Его юношеское личико было трогательно наивным. Будто он не понимал, как сильно мешает ей работать!
Тут Дороти заметила удивительную штуку: во время их диалога Нави продолжал писать. Он почти не смотрел ни в исходник, ни на перо, однако оно резво скользило по бумаге, в нужные моменты окунаясь в чернильницу. То есть, негодяй мешал Дороти выполнять ее норму – а сам не страдал!
– Шестнадцать Праматерей, – сказала Дороти. – Тринадцать Великих Домов. Тысяча семьсот семьдесят пятый год. Хватит тебе чисел?

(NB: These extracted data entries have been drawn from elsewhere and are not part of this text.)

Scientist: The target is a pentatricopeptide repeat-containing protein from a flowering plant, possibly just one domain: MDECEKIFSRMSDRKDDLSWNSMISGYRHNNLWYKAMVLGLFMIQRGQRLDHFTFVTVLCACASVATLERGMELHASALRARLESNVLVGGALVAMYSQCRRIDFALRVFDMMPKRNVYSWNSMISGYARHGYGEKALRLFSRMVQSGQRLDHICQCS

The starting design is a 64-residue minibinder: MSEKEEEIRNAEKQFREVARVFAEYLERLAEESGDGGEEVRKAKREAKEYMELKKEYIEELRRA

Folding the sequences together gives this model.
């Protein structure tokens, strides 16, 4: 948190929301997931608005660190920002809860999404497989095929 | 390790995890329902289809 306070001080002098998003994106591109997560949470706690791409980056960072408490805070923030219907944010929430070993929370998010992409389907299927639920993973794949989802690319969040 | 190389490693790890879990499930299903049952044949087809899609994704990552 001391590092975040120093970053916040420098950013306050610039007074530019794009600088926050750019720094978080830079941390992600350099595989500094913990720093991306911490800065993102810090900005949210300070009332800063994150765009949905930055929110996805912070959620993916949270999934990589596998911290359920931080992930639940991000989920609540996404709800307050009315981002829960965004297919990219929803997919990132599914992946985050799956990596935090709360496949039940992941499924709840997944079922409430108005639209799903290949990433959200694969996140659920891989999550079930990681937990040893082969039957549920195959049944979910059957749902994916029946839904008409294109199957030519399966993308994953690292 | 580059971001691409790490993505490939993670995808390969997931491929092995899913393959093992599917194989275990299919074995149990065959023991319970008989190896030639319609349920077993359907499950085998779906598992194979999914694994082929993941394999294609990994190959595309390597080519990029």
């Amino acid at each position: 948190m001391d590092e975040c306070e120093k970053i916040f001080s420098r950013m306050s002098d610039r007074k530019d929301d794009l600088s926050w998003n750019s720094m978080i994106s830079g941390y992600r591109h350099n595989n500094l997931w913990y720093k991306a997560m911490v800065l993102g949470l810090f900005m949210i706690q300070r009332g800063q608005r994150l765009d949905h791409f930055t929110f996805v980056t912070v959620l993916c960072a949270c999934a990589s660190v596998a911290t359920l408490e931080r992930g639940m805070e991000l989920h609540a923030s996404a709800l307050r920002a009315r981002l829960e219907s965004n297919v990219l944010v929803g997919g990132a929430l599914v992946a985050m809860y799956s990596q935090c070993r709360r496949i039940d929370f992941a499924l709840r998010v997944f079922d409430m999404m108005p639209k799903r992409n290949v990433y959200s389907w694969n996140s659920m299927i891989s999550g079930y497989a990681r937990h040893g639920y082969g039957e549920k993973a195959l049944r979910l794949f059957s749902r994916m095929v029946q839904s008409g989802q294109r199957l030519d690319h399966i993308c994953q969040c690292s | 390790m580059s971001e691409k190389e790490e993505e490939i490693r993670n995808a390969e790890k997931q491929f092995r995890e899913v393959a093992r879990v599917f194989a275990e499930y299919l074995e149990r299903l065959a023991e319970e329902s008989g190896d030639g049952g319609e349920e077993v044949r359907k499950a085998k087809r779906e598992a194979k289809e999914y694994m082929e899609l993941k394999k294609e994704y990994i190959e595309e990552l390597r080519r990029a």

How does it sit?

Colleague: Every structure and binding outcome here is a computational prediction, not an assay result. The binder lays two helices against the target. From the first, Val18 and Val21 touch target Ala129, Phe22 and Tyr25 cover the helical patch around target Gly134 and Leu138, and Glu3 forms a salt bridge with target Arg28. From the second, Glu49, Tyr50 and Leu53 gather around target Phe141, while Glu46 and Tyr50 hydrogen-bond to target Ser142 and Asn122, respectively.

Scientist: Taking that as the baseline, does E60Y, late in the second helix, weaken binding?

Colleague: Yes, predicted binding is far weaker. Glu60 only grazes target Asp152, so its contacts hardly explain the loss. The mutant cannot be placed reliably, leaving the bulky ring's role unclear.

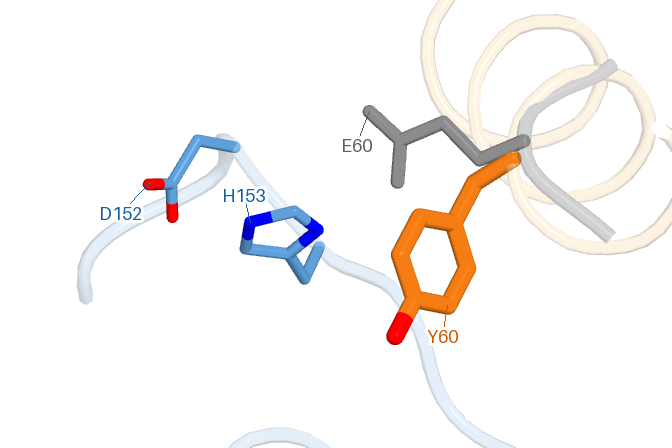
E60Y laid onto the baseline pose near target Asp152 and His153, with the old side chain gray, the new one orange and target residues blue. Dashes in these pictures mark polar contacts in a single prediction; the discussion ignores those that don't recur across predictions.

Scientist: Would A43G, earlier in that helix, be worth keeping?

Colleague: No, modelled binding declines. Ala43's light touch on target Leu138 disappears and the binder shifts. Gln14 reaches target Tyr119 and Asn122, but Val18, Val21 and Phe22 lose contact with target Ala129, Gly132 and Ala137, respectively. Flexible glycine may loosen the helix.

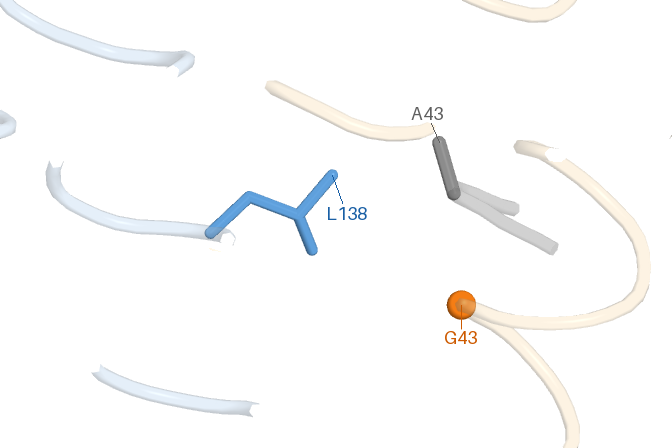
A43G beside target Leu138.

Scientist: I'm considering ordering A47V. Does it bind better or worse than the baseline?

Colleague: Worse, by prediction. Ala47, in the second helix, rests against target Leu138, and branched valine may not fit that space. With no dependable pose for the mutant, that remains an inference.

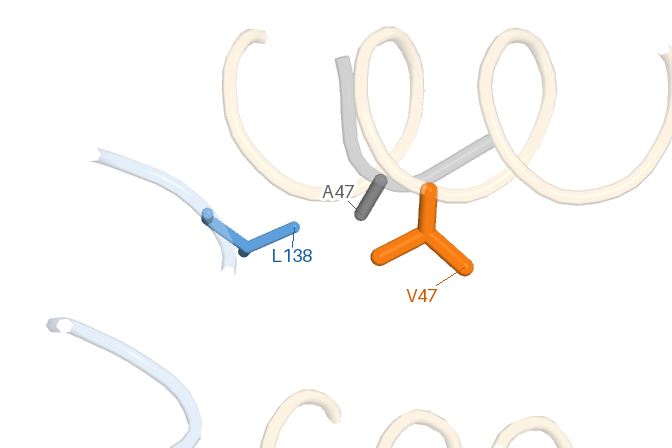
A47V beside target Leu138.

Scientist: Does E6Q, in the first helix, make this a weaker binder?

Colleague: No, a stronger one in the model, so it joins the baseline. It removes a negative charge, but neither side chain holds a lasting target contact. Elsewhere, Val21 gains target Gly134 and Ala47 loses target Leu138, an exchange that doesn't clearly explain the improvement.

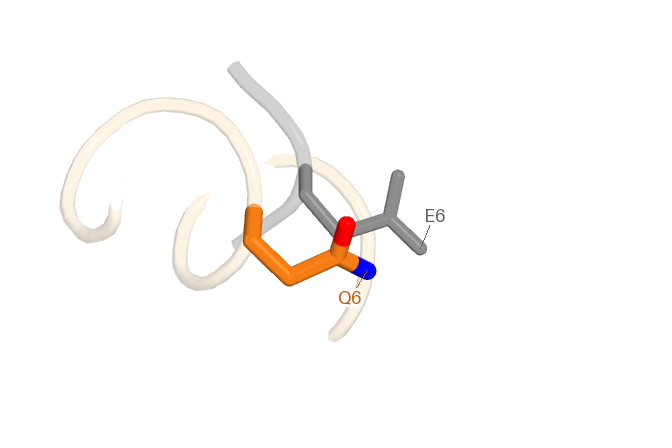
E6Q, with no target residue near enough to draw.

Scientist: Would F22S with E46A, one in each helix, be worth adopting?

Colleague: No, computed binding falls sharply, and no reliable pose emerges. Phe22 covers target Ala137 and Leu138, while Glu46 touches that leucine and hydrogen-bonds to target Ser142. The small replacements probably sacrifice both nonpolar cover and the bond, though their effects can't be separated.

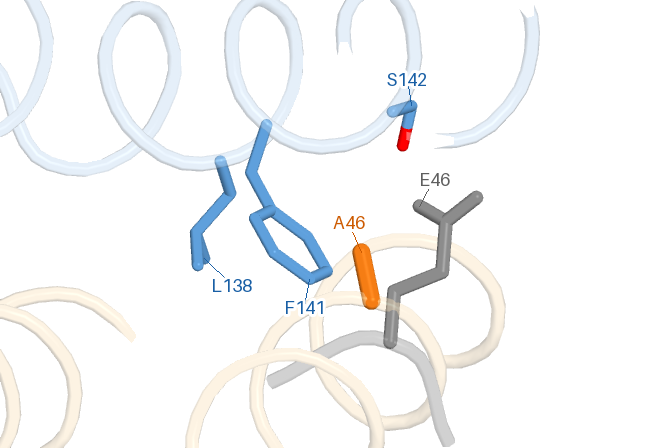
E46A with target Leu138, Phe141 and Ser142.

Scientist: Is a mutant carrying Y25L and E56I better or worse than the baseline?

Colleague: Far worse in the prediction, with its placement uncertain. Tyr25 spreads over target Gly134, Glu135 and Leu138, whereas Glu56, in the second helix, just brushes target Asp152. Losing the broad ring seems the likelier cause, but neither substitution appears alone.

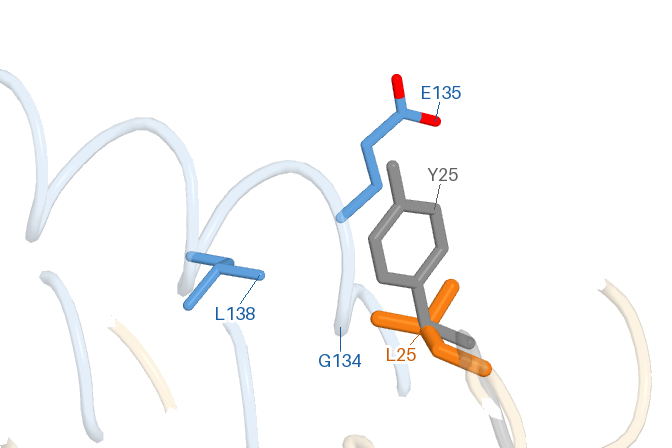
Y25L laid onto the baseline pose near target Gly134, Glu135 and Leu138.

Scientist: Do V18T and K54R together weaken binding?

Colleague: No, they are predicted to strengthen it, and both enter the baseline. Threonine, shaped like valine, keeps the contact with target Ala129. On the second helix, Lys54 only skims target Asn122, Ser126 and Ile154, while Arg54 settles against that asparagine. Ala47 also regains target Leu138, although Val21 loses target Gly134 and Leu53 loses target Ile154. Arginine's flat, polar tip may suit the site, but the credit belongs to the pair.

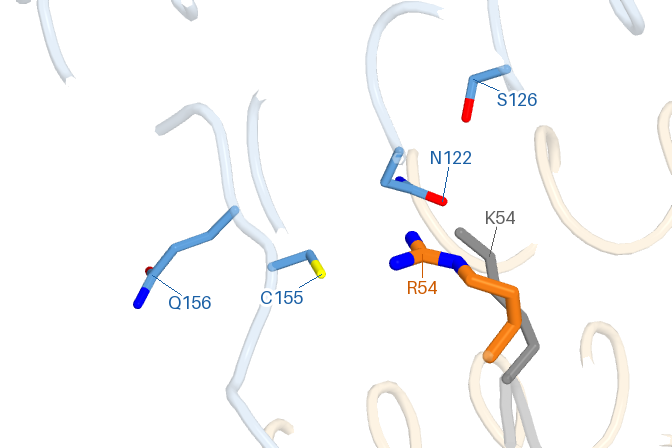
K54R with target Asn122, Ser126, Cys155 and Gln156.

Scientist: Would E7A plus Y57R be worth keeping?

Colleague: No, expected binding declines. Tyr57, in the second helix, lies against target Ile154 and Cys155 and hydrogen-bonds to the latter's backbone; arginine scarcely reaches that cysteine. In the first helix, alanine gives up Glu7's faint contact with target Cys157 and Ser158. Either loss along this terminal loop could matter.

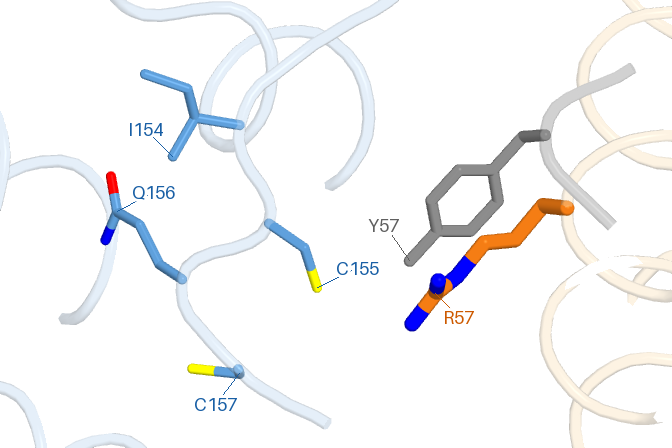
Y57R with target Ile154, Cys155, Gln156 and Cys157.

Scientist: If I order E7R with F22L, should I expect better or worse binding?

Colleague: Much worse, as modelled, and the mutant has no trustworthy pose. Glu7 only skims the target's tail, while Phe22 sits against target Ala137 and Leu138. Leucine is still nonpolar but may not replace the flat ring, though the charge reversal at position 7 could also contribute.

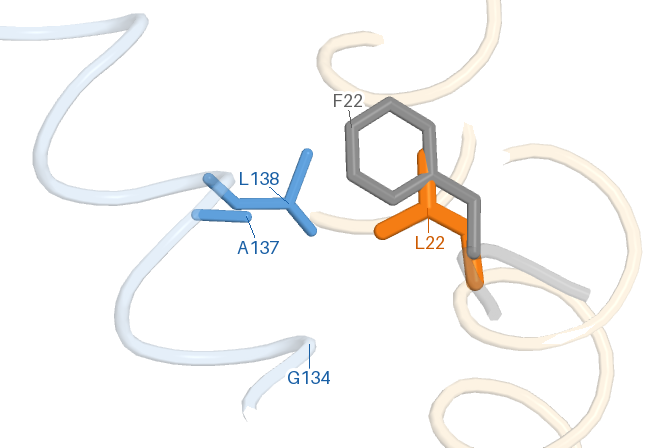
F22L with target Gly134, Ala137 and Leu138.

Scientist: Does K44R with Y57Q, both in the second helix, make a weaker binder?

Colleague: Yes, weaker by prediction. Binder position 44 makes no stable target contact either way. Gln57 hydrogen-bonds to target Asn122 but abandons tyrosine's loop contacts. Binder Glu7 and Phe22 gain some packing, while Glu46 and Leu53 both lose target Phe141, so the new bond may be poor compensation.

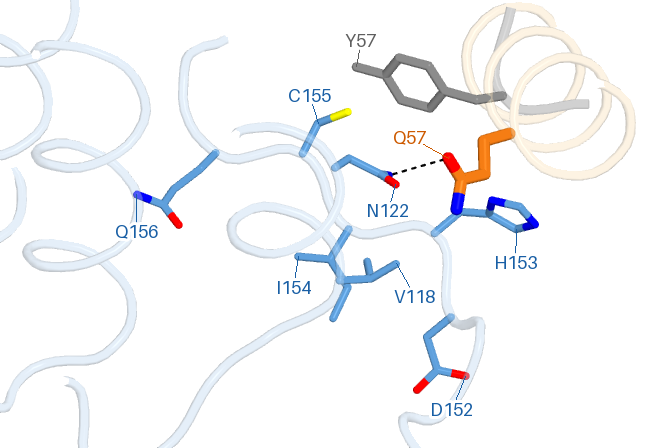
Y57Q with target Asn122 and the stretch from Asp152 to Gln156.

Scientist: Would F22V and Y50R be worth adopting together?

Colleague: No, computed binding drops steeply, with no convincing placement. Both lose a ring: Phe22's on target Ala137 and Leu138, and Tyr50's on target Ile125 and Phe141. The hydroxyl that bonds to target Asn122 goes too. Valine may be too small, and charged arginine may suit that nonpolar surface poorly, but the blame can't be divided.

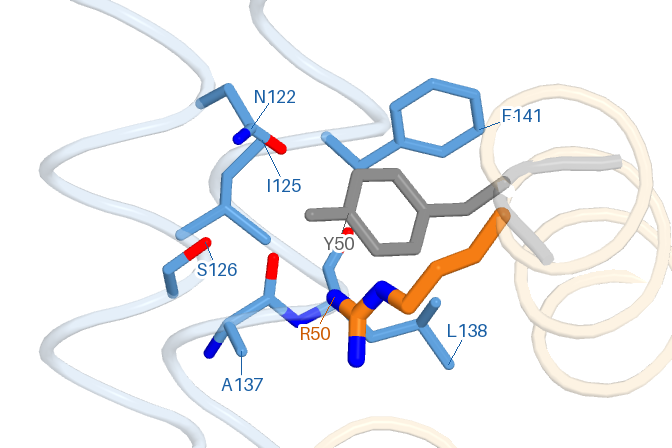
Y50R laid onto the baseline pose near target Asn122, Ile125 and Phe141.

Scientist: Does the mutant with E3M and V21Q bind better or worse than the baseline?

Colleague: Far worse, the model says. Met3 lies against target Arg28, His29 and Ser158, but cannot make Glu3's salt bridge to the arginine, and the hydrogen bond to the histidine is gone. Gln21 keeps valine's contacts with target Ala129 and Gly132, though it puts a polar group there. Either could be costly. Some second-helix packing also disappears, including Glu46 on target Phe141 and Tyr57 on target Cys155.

Нави хмыкнул и дал ей покой. Но не прошло и получаса, как он зашептал снова:
– Скажи еще.
– Уже сказала, довольно с тебя.
– Сказала неважные числа. Их все знают. Назови что-то свое!
– Отцепись!
– Ну пожалуйста… Ну что тебе стоит?..
Его тон стал капризным и обезоруживающим, как у ребенка. Лишь теперь Дороти внимательно пригляделась к этому Нави – и увидела, как он молод. Значительно младше всех остальных писарей – лет семнадцать-восемнадцать, не больше. Кожа гладенькая, без щетины, без пятен. Темные волосы крутятся вихрями, глазенки блестят в нетерпении – будто у мальчишки, что ждет первого танца или поцелуя. Какой же юный, – подумала Дороти и впервые здесь, в лечебнице, ощутила жалость к кому-то, кроме себя самой.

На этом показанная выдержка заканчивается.